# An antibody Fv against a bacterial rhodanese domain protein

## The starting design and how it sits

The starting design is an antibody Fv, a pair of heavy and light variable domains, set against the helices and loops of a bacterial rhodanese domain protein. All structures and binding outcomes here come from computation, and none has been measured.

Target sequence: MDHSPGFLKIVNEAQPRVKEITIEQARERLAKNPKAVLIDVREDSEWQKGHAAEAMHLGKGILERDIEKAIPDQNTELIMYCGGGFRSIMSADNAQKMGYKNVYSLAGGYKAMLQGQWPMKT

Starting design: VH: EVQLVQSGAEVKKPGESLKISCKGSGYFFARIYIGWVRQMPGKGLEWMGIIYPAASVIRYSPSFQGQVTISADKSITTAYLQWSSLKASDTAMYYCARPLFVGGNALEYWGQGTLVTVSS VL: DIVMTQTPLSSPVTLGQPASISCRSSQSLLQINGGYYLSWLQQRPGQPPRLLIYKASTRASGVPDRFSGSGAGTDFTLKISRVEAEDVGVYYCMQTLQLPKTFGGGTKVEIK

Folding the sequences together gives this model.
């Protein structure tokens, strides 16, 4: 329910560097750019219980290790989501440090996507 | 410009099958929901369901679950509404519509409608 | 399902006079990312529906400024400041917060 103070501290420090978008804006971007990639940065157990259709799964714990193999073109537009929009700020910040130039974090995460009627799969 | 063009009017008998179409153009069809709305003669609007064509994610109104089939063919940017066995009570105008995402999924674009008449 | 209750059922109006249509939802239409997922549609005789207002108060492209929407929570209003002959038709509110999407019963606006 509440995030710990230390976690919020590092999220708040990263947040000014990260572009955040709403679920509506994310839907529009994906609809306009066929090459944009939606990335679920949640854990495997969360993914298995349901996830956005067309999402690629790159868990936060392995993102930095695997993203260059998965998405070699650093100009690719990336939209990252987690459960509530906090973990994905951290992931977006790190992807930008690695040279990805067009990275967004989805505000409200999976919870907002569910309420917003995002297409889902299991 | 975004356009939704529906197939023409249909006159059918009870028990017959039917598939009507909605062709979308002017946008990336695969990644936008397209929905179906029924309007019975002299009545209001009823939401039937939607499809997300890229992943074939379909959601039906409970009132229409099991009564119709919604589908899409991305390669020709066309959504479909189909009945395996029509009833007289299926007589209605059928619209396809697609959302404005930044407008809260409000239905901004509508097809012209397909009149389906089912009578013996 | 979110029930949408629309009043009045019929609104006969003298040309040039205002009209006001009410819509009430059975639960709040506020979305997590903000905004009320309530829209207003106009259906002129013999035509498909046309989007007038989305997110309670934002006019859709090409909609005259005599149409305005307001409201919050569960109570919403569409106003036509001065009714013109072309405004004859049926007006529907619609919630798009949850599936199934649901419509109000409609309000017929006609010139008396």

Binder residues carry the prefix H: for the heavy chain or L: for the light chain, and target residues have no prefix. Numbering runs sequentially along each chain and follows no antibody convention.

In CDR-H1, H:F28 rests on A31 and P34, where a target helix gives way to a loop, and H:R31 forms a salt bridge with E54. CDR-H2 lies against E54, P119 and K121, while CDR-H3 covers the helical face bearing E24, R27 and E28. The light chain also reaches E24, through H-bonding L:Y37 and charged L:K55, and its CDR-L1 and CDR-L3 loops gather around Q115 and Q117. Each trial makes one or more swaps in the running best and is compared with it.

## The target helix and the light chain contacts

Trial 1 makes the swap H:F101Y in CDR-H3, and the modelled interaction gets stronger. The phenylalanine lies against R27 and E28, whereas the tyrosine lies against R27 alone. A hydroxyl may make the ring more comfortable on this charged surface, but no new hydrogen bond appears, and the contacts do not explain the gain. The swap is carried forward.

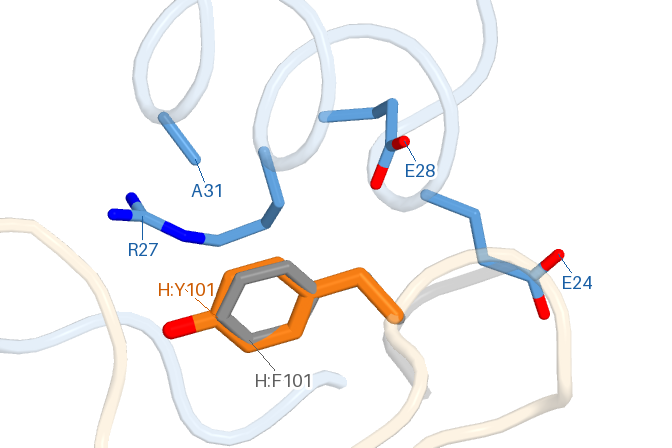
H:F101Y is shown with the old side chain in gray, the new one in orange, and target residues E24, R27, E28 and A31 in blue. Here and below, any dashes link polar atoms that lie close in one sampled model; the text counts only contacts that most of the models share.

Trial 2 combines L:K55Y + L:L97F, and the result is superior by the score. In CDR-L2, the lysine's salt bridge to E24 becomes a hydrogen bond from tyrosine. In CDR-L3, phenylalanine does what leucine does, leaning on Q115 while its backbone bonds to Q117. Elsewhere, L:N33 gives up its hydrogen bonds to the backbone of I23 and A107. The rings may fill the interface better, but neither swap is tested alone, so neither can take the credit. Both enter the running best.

§

Using the listing above, count how many lines contain the word "more" and, please, write only that number.

_Output for this exercise_.
2